An comet circles around the sun in this movie from ESA/NASA’s SOHO. The comet is somewhat unusual as it’s not form any known family of comets. This is the 2,875th comet discovered by SOHO. Image Credit: ESA/NASA/SOHO/Hill
An unusual comet skimmed past the sun on February 18-21, 2015, as captured by the European Space Agency (ESA) and NASA’s Solar and Heliospheric Observatory, or SOHO.
This comet was interesting for two reasons. First it’s what’s called a non-group comet, meaning it’s not part of any known family of comets. Most comets seen by SOHO belong to the Kreutz family – all of which broke off from a single giant comet many centuries ago.

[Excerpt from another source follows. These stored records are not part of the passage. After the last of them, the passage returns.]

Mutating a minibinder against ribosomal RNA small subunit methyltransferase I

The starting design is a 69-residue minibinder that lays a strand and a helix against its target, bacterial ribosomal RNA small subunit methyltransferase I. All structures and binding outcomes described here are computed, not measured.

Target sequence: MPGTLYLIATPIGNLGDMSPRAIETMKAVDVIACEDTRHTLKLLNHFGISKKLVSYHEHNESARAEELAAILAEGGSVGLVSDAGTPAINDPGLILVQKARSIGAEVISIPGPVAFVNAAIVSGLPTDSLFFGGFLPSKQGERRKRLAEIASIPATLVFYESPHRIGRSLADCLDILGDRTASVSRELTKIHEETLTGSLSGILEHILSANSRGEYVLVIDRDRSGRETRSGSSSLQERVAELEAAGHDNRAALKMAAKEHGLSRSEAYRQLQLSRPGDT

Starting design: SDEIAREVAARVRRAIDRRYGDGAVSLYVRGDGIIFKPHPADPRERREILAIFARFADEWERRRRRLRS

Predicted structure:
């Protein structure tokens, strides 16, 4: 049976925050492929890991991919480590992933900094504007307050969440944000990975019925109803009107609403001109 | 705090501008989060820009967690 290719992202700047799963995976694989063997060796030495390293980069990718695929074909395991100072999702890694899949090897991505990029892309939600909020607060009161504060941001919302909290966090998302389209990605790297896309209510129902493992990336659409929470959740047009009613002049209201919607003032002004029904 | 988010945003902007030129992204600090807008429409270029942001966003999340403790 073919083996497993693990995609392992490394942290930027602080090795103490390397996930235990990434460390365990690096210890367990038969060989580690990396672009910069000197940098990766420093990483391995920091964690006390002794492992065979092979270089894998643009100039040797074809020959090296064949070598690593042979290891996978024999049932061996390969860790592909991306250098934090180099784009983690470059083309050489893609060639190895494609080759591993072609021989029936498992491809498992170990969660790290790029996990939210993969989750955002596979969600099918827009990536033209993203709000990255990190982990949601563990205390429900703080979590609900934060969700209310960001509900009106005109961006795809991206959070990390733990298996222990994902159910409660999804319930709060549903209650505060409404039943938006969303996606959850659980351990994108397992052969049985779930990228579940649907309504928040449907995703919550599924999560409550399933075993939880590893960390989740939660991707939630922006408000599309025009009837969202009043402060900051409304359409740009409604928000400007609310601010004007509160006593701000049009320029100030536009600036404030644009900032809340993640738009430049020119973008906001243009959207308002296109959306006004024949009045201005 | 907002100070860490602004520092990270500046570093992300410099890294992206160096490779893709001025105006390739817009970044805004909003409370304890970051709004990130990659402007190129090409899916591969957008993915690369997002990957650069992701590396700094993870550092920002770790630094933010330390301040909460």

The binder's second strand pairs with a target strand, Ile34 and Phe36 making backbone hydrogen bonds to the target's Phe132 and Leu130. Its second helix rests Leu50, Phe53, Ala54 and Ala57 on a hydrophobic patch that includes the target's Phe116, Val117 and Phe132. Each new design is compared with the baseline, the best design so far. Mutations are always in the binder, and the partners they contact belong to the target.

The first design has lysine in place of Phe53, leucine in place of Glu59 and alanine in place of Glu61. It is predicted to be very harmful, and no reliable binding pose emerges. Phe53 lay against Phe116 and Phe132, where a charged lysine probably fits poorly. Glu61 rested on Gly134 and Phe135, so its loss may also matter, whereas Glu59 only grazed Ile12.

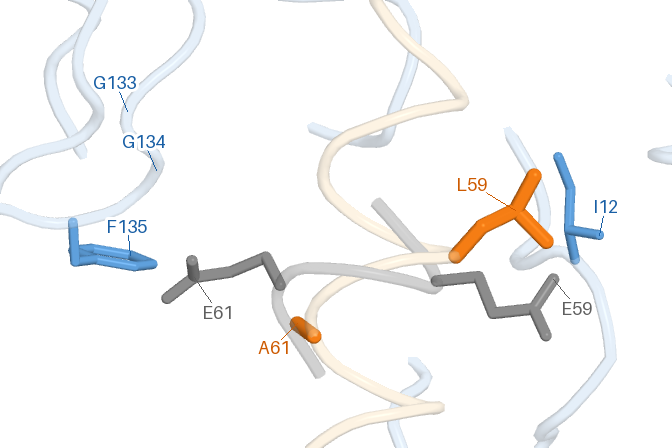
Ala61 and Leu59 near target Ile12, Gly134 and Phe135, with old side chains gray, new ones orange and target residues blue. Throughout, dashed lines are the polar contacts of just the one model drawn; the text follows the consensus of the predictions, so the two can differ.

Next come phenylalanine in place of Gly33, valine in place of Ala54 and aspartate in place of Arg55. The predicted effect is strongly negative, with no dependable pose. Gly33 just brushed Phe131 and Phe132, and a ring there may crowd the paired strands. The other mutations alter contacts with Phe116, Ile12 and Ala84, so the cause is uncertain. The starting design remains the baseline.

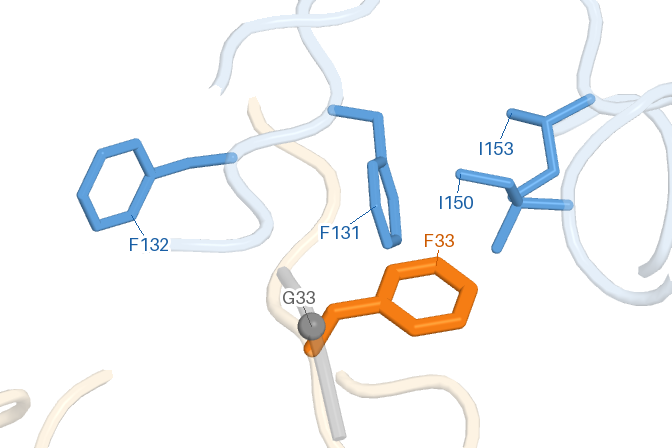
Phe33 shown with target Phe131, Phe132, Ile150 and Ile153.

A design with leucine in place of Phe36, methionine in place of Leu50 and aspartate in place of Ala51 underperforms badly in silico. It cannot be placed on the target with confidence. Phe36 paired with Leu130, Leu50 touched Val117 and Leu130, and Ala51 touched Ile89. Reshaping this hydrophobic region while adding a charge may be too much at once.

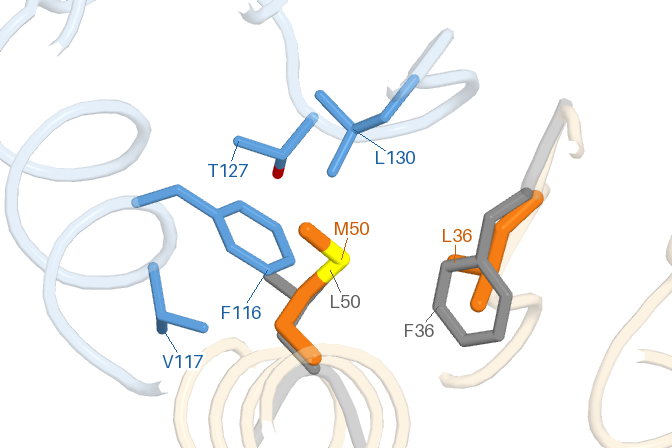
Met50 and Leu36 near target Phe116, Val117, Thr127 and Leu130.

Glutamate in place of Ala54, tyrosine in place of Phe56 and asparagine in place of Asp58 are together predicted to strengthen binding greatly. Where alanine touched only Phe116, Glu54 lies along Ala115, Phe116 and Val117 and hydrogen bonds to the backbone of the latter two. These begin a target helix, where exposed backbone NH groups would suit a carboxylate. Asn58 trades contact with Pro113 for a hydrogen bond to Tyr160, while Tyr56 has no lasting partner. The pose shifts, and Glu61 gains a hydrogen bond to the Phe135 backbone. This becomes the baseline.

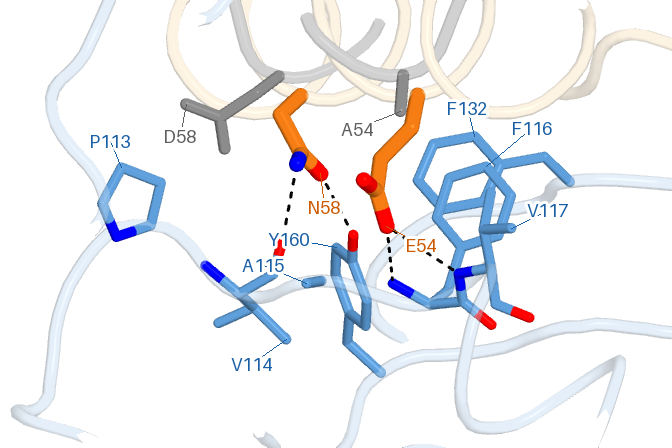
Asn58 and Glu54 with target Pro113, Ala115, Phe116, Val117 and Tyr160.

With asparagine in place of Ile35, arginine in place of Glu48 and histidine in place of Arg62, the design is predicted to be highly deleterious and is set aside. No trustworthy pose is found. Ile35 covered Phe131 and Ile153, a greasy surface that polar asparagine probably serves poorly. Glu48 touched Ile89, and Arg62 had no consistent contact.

The second reason it’s interesting is because the vast majority of comets that come close enough to the sun to be seen by SOHO do not survive the trip. Known as sungrazers, these comets usually evaporate in the intense sunlight. This comet made it to within 2.2 million miles of the sun’s surface – but survived the trip intact.
A description of sungrazer comets and where they come from. Image Credit: NASA/Goddard Space Flight Center/Duberstein
“There’s a half-decent chance that ground observers might be able to detect it in the coming weeks,” said Karl Battams, a solar scientist at the Naval Research Lab in Washington, D.C. “But it’s also possible that events during its trip around the sun will cause it to die fairly fast.”
Since launching in 1995, SOHO has become the number one comet finder of all time — this was comet discovery number 2,875. However, SOHO sees non-group comets like this only a few times a year.
Watch the video to see the comet fly around the sun. Toward the end of the video, as the comet begins to develop a tail, the sun releases an eruption of solar material, called a coronal mass ejection, or CME, to add something more to the scene.